While you cannot change the location of the property, you can positively influence other aspects of a home appraisal. You can improve curb appeal by cleaning up the house and taking care of routine maintenance items and minor repairs. A messy house should not have any effect on an appraisal of a home, but appraisers are also human. Even if they are not conscious, clutter and dust can affect them.
Home Appraisal Tips for Buyers
The home appraisal can have an impact on the selling price and mortgage amount of a house. A home appraisal that isn't in line with your purchase price can spell trouble. You may have to negotiate with the seller or bring more cash if the appraised value of the house is lower than what you agreed to pay. Sometimes, an appraisal that is too low could cause you to leave the house.
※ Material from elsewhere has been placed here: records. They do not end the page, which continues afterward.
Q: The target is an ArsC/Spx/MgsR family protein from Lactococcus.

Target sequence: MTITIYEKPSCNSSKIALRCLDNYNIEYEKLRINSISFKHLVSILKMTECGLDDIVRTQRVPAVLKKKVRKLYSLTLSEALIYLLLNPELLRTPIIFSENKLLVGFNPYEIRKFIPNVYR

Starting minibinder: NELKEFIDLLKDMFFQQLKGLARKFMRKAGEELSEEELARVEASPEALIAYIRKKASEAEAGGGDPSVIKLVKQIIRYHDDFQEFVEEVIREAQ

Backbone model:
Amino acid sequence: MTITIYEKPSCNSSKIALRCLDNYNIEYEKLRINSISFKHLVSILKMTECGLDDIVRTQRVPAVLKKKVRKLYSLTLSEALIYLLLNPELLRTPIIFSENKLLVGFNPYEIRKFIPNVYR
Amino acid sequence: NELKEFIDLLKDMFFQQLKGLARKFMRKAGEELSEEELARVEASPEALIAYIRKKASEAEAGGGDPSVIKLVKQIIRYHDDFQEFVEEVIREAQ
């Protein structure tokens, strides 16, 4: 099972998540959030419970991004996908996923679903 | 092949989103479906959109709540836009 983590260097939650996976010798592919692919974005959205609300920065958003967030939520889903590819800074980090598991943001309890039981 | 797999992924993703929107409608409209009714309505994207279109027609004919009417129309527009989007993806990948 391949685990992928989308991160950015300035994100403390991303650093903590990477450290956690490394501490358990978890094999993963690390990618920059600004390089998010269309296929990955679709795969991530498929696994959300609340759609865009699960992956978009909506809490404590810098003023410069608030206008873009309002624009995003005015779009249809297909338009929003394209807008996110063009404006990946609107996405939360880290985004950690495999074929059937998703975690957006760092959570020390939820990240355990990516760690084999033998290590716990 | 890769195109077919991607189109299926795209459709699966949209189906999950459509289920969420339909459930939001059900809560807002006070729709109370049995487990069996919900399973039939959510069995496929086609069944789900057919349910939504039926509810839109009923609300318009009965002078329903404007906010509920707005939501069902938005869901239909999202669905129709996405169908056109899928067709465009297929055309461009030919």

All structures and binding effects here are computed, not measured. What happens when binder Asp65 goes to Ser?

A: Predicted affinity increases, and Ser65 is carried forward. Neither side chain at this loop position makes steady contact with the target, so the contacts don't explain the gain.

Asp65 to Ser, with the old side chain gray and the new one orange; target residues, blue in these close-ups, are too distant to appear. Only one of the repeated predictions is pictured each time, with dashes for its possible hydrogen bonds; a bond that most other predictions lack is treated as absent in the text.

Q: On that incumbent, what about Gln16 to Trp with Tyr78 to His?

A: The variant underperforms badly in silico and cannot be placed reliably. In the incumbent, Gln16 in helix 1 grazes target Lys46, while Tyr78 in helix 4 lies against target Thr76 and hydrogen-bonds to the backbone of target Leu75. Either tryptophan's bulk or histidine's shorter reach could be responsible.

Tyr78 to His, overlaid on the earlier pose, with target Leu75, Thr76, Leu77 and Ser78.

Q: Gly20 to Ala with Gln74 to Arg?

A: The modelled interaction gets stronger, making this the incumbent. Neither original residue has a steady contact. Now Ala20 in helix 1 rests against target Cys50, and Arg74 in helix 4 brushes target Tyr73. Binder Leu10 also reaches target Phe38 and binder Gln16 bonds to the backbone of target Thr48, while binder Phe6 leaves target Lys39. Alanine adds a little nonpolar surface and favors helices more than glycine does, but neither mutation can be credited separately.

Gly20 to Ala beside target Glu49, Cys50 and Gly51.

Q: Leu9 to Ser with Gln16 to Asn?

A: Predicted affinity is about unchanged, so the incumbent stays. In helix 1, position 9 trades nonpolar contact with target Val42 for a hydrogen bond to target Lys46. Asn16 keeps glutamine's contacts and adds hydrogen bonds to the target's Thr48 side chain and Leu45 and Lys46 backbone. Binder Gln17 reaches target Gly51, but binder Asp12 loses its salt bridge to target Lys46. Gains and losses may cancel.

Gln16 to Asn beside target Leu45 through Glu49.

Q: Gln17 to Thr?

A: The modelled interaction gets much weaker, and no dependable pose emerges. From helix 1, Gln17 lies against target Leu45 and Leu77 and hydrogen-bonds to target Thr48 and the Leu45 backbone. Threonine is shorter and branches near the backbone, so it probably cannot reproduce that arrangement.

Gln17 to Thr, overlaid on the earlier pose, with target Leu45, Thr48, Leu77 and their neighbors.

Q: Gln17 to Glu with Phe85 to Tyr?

Here are some tips for buying a house.
- Be Thoughtful About Your Offer.
In a hot market, buyers may be forced to offer more than the asking price. Sometimes buyers will offer to pay more than the property is worth. This might not be a problem if you have more money, but if your cash flow is limited, it could mean that you are unable to finance the home. You need to be familiar with the market in order to avoid this. You can keep an eye out for similar sales and find a top-rated real estate agent who is familiar with the area.
- Appeal The Appraisal
Are you concerned that the appraiser committed an error? The decision may be appealed.
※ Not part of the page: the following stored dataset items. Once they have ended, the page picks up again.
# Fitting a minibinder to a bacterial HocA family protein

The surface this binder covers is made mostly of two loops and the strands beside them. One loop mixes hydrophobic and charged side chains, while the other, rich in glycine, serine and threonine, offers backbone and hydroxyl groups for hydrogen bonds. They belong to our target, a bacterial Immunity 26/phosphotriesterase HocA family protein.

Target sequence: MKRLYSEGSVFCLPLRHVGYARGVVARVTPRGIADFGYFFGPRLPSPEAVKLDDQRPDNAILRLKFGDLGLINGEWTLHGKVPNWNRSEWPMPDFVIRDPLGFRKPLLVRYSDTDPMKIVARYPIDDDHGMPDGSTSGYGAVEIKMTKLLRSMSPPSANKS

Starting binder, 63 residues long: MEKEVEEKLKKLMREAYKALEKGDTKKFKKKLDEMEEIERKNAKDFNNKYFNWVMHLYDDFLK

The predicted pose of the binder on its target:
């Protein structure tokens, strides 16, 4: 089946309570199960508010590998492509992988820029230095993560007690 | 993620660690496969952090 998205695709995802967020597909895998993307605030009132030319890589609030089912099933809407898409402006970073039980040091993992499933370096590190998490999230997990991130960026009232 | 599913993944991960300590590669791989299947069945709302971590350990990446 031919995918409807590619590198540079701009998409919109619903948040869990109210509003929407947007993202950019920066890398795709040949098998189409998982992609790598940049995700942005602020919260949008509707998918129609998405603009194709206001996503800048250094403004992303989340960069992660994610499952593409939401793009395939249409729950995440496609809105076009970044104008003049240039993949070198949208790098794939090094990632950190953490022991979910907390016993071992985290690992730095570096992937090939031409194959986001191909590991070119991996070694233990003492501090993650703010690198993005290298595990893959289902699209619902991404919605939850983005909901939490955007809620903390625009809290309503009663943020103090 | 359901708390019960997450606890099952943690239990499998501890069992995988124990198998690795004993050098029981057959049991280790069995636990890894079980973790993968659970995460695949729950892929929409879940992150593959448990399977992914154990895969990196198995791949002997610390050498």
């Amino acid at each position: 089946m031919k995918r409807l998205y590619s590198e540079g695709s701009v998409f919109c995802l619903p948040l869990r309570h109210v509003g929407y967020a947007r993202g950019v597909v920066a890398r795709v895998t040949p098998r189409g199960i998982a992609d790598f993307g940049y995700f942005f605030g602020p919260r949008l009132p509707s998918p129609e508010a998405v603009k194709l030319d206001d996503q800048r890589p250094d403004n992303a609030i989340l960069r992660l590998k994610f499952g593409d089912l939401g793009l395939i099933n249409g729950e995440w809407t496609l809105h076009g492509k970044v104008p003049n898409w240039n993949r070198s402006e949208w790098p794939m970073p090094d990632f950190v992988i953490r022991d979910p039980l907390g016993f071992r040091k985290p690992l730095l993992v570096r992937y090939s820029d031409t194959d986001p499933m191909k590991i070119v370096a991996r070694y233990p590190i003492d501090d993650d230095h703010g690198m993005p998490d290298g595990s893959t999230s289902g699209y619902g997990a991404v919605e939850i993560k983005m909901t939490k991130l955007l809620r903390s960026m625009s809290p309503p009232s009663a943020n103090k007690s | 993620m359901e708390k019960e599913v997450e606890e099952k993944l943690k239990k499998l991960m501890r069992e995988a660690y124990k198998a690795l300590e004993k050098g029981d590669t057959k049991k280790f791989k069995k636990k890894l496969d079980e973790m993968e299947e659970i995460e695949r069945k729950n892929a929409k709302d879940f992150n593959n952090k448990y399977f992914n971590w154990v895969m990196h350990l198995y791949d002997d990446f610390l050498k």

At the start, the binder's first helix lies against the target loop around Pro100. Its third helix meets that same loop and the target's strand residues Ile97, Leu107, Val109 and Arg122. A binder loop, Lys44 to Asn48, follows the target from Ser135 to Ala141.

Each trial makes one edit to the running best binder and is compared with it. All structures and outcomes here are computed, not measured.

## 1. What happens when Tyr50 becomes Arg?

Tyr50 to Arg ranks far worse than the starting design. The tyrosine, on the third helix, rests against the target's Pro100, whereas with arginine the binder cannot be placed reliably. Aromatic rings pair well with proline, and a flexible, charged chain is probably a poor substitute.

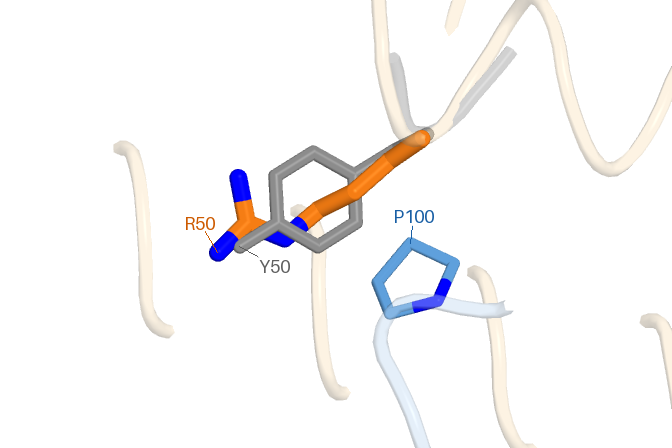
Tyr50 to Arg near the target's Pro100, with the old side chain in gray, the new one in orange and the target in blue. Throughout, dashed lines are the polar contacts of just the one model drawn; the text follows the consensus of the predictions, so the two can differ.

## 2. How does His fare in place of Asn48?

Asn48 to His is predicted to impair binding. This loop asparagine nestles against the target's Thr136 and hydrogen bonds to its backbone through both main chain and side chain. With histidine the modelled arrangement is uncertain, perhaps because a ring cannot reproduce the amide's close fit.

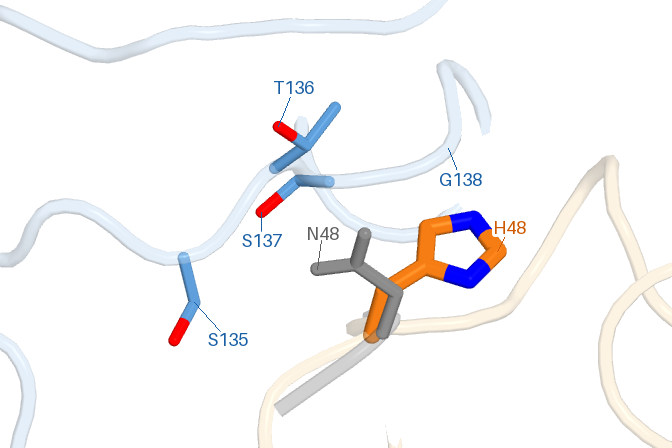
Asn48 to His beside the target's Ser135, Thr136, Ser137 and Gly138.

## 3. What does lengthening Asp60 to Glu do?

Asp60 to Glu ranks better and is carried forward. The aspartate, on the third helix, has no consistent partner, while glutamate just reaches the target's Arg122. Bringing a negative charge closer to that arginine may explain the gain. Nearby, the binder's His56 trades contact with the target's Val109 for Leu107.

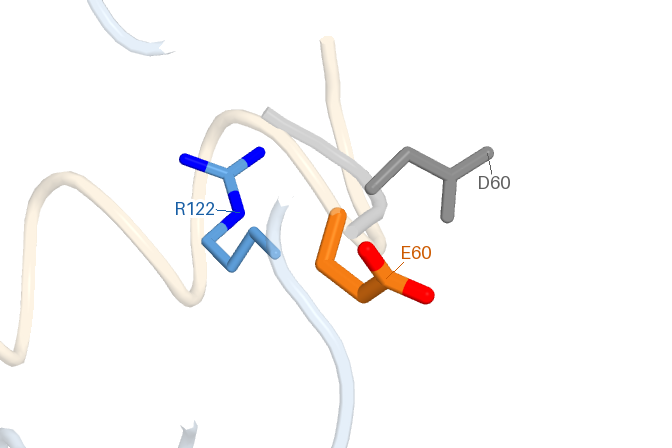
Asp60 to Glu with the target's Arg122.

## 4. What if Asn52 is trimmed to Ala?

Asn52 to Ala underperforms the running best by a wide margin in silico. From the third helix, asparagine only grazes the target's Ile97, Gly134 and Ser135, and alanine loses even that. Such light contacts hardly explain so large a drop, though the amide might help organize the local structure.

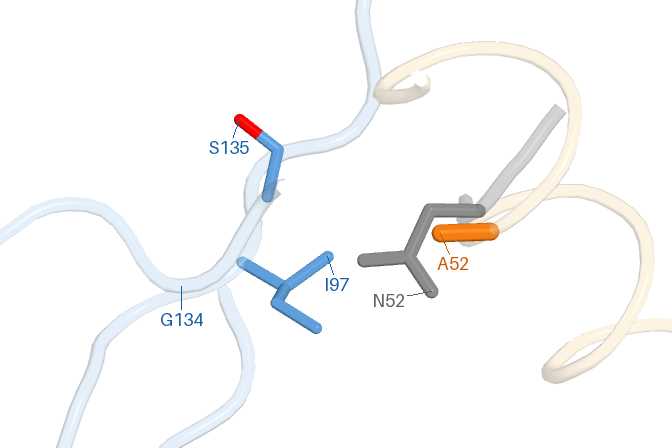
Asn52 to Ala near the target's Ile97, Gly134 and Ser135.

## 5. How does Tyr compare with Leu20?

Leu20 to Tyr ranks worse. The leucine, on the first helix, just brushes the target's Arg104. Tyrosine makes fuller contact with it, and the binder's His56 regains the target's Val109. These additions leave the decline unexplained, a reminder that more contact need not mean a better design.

To ensure everything is in order, review the appraisal report. Did they accurately record all property details? Are the comparable properties cited in the report too close to the house you are buying? These could be grounds for disputing the appraisal. Contact your lender to begin the appeal process.
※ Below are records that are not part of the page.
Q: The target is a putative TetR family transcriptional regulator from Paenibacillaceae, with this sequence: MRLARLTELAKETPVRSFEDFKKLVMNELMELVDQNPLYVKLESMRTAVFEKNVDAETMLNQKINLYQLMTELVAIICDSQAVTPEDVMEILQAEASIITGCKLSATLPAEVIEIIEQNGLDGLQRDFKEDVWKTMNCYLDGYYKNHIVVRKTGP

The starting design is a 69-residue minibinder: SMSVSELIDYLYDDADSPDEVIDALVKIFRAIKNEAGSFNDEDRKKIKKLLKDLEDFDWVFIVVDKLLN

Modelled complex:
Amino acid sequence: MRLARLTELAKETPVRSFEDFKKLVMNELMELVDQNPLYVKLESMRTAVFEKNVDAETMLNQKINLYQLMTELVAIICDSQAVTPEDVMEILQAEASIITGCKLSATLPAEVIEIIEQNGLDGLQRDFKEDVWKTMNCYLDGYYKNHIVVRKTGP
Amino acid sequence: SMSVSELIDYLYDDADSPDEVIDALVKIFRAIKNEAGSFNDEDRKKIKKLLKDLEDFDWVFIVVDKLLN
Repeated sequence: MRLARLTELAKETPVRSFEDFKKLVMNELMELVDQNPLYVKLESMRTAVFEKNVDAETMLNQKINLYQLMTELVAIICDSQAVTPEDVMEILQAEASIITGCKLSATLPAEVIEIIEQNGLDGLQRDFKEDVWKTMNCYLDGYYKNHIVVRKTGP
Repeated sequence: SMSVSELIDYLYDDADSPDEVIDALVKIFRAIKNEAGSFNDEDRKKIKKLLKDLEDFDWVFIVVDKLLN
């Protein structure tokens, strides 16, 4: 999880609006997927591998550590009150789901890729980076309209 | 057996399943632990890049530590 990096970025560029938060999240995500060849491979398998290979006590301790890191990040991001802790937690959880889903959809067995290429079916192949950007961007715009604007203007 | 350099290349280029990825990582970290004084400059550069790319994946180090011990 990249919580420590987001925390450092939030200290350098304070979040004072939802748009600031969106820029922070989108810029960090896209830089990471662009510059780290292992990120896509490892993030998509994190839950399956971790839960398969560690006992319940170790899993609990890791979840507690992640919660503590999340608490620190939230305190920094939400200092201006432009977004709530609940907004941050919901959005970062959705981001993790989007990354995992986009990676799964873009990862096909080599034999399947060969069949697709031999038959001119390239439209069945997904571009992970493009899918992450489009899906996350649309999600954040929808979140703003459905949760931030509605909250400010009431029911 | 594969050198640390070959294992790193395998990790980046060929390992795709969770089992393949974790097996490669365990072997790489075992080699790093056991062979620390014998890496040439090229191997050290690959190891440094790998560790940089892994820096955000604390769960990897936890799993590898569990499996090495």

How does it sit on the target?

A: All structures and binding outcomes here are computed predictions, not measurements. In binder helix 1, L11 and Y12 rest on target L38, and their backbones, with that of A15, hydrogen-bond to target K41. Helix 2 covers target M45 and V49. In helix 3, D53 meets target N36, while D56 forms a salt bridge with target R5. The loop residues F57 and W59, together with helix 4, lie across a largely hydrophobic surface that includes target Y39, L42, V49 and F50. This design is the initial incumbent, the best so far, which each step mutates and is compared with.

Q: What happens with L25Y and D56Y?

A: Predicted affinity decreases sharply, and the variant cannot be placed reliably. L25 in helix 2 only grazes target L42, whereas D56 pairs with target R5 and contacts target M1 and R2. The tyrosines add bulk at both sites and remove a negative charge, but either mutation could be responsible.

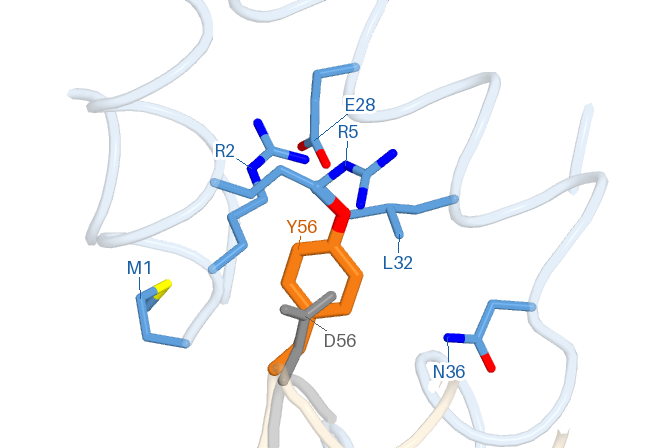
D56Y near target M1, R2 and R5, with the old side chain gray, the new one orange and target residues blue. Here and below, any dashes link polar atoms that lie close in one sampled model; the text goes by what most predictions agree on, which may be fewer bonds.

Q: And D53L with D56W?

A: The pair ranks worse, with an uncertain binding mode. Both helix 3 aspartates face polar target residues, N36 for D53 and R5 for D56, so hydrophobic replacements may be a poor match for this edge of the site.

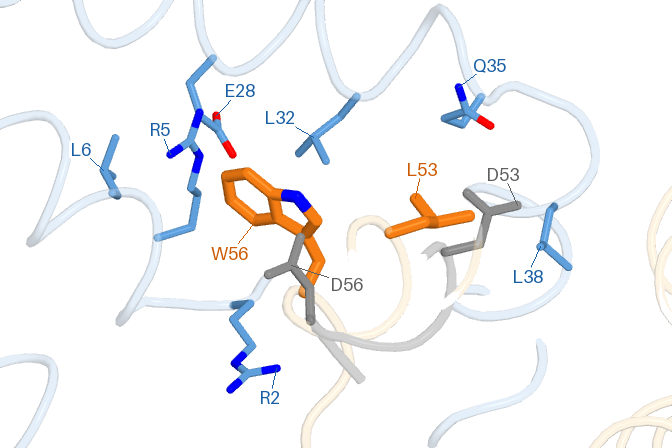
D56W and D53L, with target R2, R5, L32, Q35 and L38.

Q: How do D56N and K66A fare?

This is a lengthy process, and appraisers have the chance to correct mistakes before a new appraisal can be ordered.
- Don't Stress
You can't control the appraisal results. As the buyer, you have to hope that things go according to plan. An appraisal protects you and your lender against overpaying for a house. A low appraisal might just be a blessing in disguise.
The Bottom Line
If everything goes smoothly, the home appraisal is just another thing to check off the list. If the appraised value is less than what was expected, the transaction could be delayed or even canceled.
Whatever circumstances you face in your house buying, selling, or refinancing process, an understanding of the way the appraisal process works will only benefit you, especially when you're looking to purchase your first house.